Assignment → Could you copy each line of the entries that contains "best"?

══════════

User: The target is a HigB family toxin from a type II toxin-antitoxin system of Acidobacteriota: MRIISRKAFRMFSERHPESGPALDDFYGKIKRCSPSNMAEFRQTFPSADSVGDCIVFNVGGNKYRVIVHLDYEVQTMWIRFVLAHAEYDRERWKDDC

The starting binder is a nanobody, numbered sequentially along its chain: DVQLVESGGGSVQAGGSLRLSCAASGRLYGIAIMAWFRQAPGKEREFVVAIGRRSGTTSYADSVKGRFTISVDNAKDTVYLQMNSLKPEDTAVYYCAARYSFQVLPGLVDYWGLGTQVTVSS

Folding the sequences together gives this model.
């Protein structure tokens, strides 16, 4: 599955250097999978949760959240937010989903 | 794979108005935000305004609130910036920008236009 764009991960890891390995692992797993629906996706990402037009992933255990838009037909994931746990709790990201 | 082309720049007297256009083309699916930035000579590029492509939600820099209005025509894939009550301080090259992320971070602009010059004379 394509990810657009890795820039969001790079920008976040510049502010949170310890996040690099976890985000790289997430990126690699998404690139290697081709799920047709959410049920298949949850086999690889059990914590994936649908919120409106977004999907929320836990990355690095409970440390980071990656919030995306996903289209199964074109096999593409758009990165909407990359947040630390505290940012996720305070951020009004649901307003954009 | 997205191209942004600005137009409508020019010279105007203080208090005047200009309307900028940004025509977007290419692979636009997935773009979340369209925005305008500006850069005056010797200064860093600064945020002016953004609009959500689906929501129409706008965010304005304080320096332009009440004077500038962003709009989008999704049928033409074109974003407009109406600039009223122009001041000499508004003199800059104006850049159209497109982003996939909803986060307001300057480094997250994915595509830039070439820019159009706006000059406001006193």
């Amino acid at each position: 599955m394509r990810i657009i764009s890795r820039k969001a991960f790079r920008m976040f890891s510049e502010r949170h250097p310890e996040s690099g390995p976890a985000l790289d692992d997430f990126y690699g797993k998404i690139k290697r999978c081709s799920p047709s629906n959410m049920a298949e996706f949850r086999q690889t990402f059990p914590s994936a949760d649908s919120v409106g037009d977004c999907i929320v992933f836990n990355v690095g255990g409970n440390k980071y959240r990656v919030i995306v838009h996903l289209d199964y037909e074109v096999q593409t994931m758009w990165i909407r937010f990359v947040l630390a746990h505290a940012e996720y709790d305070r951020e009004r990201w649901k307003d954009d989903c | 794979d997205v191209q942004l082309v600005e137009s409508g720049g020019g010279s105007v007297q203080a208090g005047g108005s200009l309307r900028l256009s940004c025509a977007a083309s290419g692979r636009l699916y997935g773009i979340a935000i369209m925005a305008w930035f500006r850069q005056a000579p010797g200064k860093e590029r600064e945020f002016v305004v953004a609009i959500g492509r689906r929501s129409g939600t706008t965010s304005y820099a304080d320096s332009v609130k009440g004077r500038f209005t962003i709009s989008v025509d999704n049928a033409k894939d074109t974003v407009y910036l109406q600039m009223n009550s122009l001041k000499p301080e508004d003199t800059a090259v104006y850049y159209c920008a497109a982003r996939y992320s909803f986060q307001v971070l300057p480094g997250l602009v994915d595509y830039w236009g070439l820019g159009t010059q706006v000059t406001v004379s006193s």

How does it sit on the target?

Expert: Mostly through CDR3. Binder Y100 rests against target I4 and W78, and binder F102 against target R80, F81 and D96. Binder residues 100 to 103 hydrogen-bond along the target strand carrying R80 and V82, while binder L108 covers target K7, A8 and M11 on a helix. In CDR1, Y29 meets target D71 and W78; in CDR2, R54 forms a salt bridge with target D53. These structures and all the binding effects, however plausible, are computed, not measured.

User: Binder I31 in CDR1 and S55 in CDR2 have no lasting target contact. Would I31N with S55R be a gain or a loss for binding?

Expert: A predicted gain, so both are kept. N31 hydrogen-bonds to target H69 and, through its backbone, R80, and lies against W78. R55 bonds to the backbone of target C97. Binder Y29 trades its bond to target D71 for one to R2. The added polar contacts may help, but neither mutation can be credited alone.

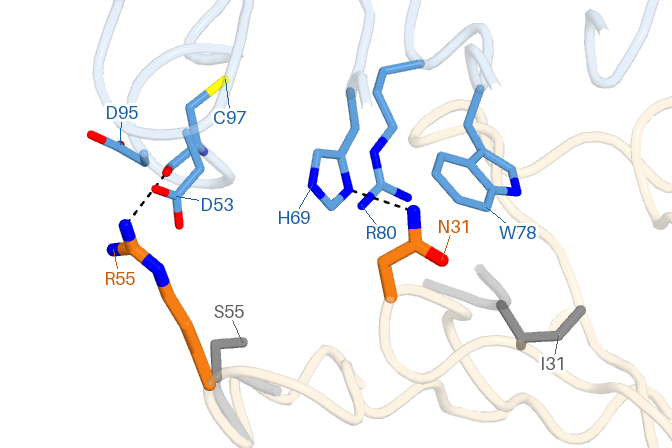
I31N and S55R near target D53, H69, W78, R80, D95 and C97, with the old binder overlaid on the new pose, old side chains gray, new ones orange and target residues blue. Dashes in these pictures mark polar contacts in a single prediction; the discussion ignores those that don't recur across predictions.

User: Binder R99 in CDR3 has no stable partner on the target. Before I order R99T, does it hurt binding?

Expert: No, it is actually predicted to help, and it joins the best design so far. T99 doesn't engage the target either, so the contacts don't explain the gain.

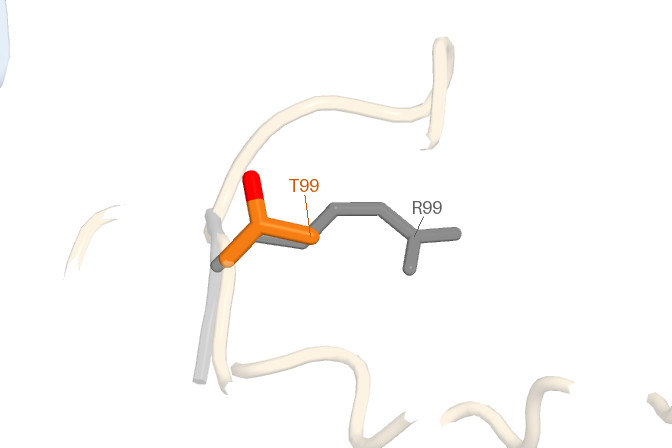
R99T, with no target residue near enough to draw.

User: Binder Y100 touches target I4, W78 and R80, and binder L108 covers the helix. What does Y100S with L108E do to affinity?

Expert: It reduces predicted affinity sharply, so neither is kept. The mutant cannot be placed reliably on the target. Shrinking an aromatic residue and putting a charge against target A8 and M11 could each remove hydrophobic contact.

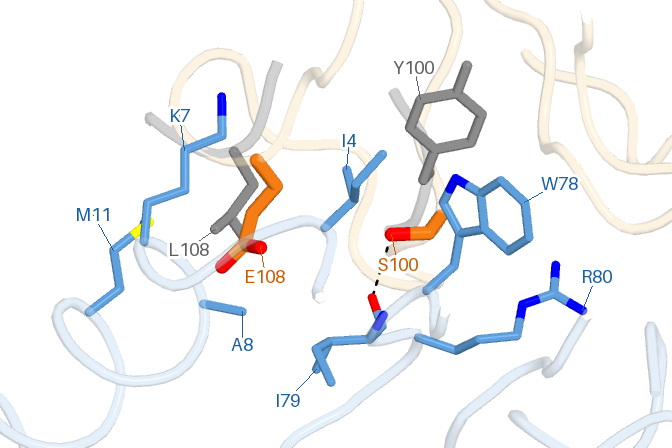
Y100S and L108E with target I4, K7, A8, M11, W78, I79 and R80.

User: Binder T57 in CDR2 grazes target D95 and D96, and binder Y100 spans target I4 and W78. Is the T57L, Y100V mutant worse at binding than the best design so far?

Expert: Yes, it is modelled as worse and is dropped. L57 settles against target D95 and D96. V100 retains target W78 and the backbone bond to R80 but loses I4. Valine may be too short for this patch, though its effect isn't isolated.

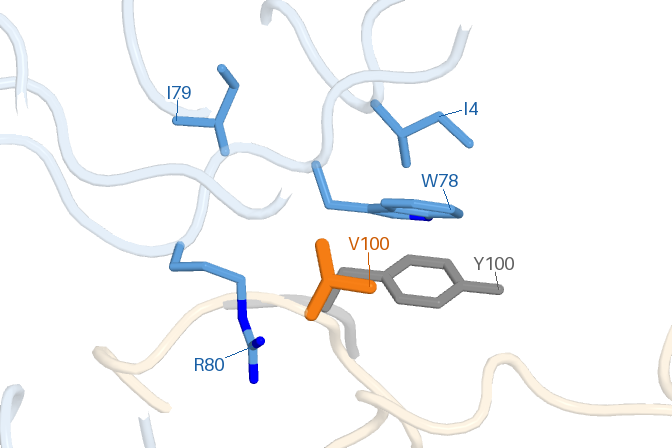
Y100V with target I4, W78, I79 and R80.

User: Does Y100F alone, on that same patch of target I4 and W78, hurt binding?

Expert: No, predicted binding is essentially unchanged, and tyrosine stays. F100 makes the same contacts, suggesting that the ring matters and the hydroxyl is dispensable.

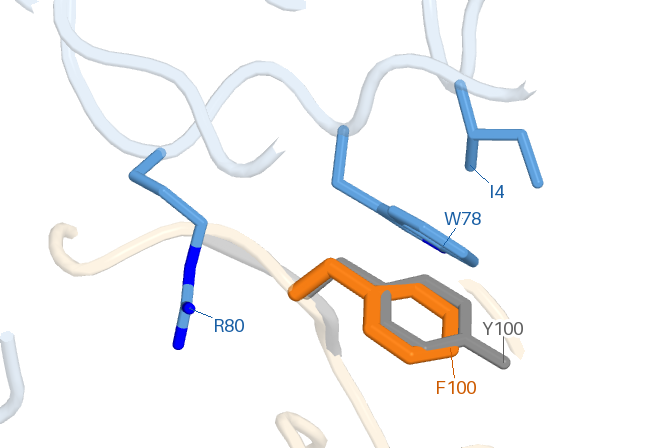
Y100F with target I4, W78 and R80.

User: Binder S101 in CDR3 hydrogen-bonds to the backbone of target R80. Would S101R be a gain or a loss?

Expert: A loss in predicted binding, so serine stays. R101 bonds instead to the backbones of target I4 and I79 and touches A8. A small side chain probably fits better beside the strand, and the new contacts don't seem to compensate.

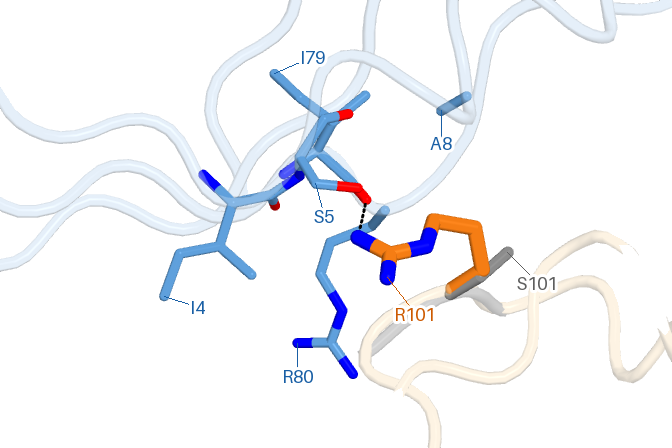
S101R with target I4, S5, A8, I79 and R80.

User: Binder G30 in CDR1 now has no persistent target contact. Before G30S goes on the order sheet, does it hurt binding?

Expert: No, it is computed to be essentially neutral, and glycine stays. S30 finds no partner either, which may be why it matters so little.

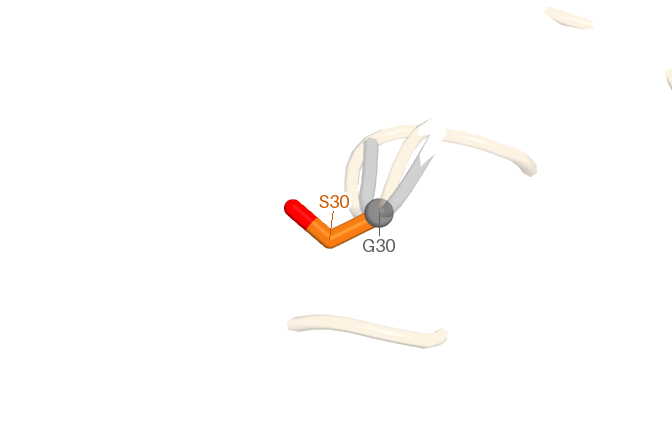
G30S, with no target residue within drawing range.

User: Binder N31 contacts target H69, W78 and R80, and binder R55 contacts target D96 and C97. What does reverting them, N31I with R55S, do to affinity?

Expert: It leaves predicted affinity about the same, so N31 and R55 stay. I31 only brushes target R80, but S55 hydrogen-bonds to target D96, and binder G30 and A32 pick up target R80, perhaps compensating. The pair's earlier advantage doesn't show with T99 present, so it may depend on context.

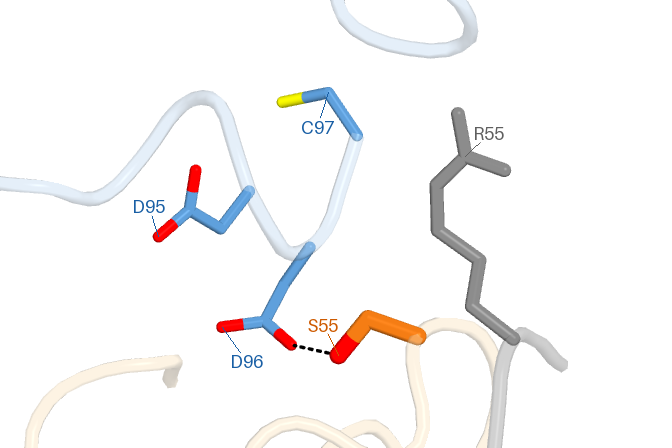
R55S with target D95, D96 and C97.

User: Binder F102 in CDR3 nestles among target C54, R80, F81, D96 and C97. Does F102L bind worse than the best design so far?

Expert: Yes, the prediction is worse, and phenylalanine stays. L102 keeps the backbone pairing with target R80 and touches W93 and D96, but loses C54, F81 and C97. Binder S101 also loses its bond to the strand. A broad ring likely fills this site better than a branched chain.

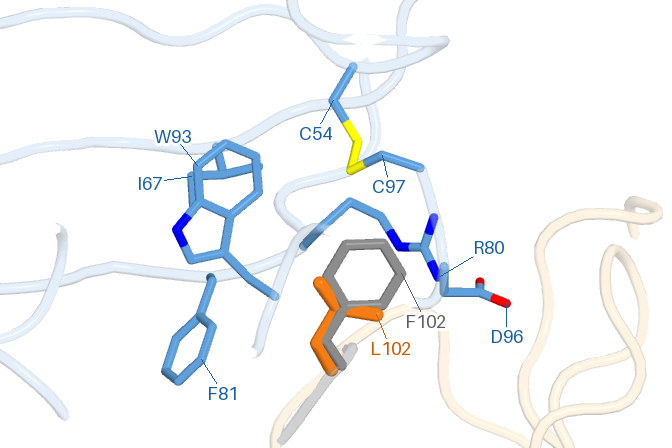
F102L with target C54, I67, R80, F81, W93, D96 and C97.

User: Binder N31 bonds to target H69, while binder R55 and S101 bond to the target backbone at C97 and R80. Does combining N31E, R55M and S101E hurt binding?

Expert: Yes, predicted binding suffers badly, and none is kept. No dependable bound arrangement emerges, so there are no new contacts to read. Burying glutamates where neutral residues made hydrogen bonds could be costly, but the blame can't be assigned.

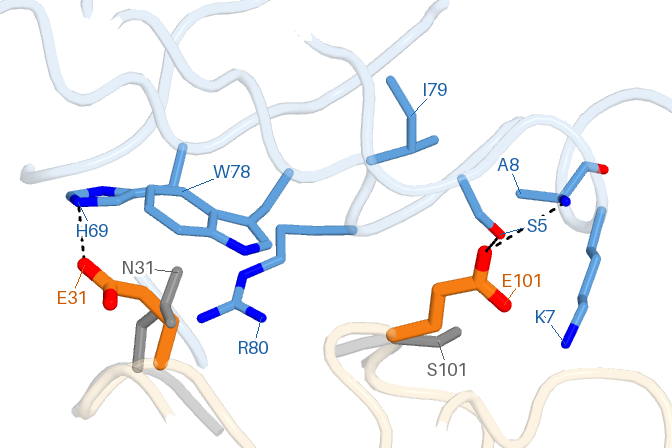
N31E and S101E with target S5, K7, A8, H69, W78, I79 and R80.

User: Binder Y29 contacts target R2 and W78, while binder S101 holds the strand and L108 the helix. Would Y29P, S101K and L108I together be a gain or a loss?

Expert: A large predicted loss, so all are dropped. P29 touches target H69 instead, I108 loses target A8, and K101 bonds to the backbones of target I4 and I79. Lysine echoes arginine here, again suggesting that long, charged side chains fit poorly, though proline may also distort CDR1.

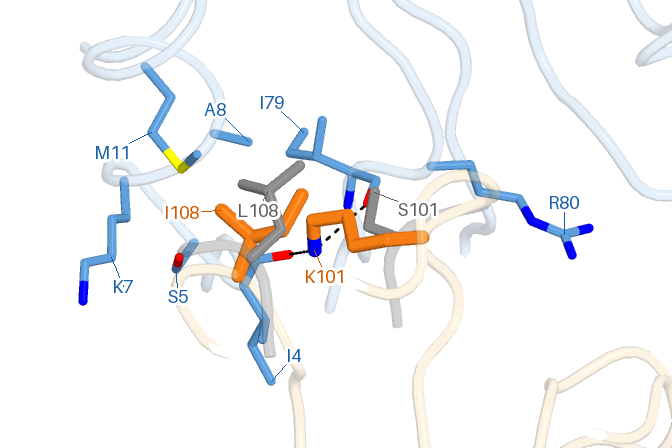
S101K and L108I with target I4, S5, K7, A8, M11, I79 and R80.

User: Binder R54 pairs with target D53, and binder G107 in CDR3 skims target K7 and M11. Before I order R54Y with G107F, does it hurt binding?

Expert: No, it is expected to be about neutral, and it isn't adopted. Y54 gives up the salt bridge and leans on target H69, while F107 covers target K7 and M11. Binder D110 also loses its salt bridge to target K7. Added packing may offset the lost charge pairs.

══════════

Output below →
Expert: No, it is actually predicted to help, and it joins the best design so far. T99 doesn't engage the target either, so the contacts don't explain the gain.
User: Binder T57 in CDR2 grazes target D95 and D96, and binder Y100 spans target I4 and W78. Is the T57L, Y100V mutant worse at binding than the best design so far?
User: Binder F102 in CDR3 nestles among target C54, R80, F81, D96 and C97. Does F102L bind worse than the best design so far?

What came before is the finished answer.